Recorded data

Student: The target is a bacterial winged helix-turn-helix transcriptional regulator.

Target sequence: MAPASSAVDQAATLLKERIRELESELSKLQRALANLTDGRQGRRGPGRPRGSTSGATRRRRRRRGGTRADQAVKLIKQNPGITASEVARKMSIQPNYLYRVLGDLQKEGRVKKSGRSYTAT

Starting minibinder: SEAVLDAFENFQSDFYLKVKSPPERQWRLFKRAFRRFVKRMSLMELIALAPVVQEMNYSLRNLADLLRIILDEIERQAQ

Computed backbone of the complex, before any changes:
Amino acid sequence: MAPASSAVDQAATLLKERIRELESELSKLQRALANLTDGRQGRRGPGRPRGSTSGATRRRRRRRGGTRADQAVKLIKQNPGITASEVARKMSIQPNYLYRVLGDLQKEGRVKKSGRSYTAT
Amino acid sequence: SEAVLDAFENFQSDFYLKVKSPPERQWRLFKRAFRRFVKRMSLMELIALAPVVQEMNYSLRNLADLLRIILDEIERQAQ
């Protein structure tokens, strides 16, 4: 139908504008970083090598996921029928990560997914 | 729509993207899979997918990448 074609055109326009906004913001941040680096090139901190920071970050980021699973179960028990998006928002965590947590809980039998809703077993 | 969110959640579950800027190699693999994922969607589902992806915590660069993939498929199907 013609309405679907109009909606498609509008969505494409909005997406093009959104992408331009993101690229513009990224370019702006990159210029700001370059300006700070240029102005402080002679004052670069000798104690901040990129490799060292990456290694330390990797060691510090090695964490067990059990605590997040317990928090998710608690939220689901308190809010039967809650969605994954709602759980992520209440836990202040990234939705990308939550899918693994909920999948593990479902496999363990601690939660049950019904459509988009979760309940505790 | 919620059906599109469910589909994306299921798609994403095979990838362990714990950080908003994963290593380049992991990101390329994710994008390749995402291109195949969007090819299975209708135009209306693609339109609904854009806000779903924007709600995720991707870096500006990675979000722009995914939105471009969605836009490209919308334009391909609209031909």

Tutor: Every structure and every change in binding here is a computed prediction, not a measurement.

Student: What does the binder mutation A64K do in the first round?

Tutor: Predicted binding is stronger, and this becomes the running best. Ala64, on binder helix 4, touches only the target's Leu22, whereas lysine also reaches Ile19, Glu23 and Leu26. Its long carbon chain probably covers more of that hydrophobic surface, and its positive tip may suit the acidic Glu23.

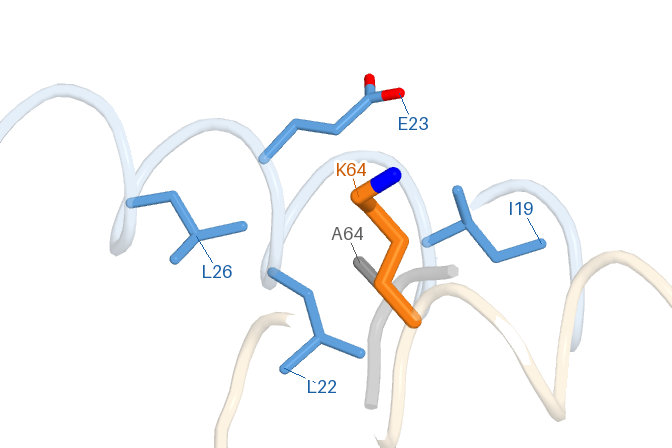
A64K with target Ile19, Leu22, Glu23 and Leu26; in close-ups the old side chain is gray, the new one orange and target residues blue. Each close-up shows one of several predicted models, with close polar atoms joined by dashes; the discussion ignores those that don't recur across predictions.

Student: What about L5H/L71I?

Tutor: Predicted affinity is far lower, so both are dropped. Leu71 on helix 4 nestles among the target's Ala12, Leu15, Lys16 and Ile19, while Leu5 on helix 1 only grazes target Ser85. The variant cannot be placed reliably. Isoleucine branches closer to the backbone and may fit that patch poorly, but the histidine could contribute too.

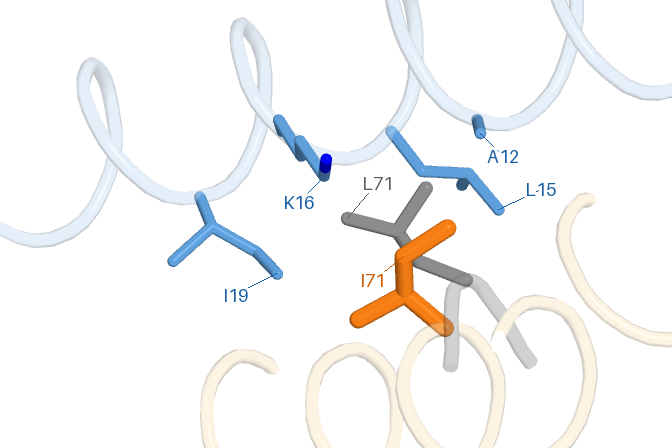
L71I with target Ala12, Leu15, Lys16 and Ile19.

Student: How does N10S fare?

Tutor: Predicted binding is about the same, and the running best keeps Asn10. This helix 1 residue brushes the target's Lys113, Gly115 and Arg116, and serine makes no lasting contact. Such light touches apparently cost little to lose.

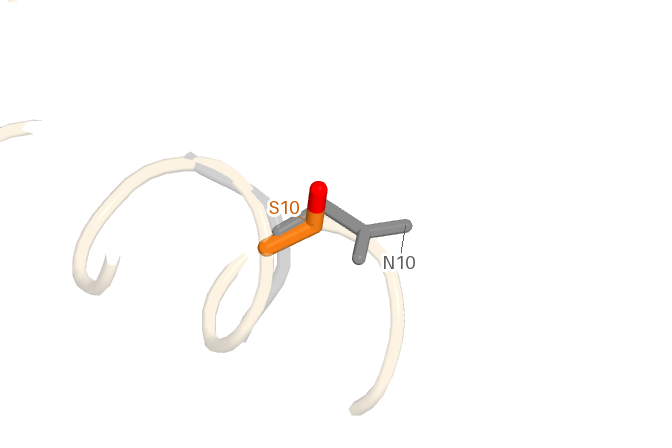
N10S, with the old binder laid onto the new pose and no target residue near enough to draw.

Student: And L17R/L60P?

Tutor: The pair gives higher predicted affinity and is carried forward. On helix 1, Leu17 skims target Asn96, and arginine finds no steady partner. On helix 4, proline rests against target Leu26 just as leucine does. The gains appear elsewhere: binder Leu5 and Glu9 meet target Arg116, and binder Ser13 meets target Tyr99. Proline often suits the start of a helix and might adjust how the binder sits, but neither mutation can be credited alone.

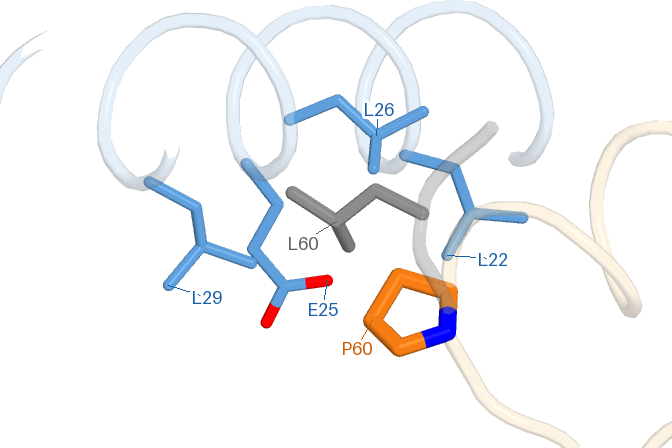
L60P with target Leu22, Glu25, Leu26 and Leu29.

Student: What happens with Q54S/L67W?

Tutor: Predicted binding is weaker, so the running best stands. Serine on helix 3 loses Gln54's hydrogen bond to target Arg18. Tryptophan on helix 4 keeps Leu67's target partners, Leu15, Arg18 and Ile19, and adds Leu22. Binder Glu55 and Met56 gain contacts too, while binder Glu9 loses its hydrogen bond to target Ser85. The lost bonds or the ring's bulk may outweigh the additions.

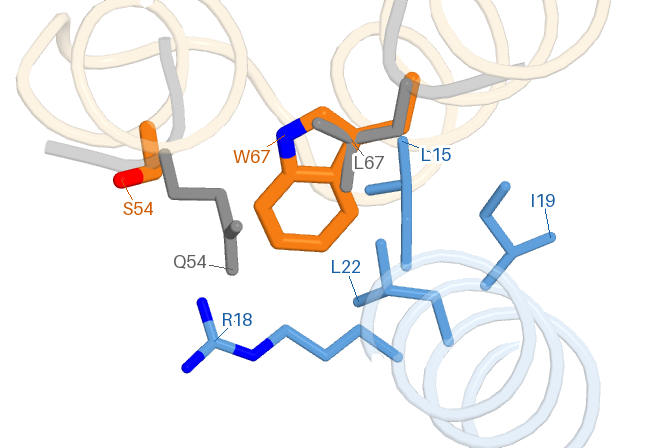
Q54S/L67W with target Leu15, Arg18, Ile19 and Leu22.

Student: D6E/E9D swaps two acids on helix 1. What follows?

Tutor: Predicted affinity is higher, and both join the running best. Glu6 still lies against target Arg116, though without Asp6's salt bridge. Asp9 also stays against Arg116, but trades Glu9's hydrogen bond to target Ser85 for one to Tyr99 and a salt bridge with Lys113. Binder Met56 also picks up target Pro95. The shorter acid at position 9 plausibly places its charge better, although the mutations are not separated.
...
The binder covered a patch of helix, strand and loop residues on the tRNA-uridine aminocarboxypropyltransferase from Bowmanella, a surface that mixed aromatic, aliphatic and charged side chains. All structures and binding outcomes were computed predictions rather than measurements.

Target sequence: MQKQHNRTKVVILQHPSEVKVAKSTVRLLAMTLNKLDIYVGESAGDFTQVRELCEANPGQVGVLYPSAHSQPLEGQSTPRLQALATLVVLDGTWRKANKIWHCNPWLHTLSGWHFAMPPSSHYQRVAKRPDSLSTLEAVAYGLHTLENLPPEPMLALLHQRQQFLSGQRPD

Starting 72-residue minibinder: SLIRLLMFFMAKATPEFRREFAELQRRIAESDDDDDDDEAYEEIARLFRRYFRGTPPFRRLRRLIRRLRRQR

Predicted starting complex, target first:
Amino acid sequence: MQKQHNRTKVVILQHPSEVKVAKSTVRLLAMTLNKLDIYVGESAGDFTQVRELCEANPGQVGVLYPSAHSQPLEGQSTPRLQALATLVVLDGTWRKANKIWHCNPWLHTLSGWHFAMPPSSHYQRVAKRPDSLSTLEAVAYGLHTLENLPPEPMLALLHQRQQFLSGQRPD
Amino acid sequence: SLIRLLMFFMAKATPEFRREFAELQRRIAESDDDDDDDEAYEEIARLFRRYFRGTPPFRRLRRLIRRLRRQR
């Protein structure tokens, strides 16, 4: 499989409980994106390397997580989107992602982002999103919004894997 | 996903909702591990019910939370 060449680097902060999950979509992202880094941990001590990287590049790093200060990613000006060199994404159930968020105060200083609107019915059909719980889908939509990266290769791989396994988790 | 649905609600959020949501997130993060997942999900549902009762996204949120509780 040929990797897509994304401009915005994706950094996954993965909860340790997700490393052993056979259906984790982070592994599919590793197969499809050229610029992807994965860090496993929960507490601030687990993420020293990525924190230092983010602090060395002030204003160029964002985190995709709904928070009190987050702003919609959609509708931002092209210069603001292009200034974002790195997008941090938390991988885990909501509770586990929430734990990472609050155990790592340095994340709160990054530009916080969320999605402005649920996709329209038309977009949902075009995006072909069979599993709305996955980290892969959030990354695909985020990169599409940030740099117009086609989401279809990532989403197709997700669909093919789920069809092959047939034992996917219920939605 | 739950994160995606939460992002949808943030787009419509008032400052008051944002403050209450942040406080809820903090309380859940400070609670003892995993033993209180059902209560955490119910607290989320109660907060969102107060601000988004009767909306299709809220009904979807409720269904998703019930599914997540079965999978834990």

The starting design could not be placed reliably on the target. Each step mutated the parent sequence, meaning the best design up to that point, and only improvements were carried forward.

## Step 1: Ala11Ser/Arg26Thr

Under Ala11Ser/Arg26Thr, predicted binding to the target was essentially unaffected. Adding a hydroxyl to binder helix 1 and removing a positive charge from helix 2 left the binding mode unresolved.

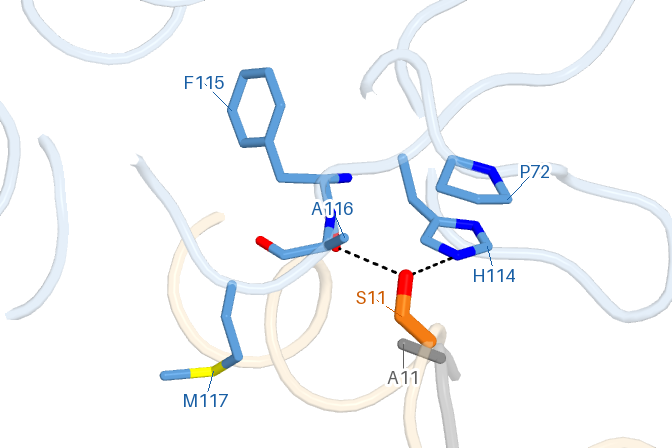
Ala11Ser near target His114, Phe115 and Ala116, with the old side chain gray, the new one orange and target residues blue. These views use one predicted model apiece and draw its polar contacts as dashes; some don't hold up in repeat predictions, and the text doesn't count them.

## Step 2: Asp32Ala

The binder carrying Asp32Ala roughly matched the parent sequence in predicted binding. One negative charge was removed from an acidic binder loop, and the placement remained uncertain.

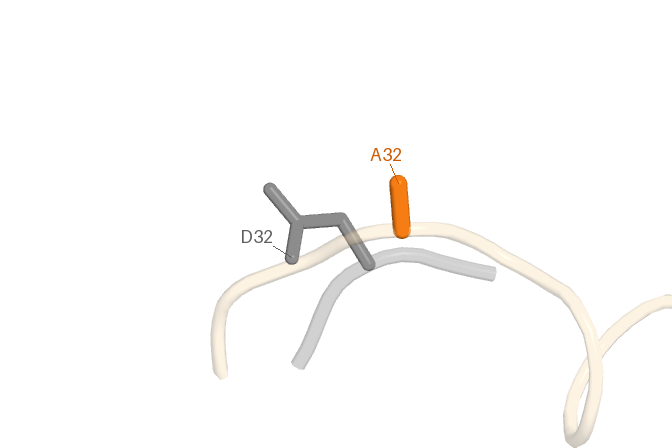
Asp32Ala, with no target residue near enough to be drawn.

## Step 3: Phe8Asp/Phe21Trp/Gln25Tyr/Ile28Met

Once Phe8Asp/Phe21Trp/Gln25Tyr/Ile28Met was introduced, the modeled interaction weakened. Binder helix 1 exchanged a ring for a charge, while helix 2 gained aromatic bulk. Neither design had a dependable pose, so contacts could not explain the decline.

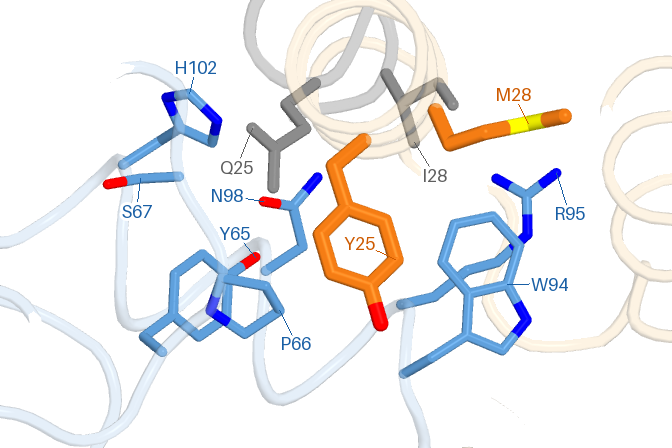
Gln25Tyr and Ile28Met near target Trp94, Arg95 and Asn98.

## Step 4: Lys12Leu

What this task involves: Keep only those lines of the records that hold "forward", and return them.

Result of the task:
Tutor: The pair gives higher predicted affinity and is carried forward. On helix 1, Leu17 skims target Asn96, and arginine finds no steady partner. On helix 4, proline rests against target Leu26 just as leucine does. The gains appear elsewhere: binder Leu5 and Glu9 meet target Arg116, and binder Ser13 meets target Tyr99. Proline often suits the start of a helix and might adjust how the binder sits, but neither mutation can be credited alone.
The starting design could not be placed reliably on the target. Each step mutated the parent sequence, meaning the best design up to that point, and only improvements were carried forward.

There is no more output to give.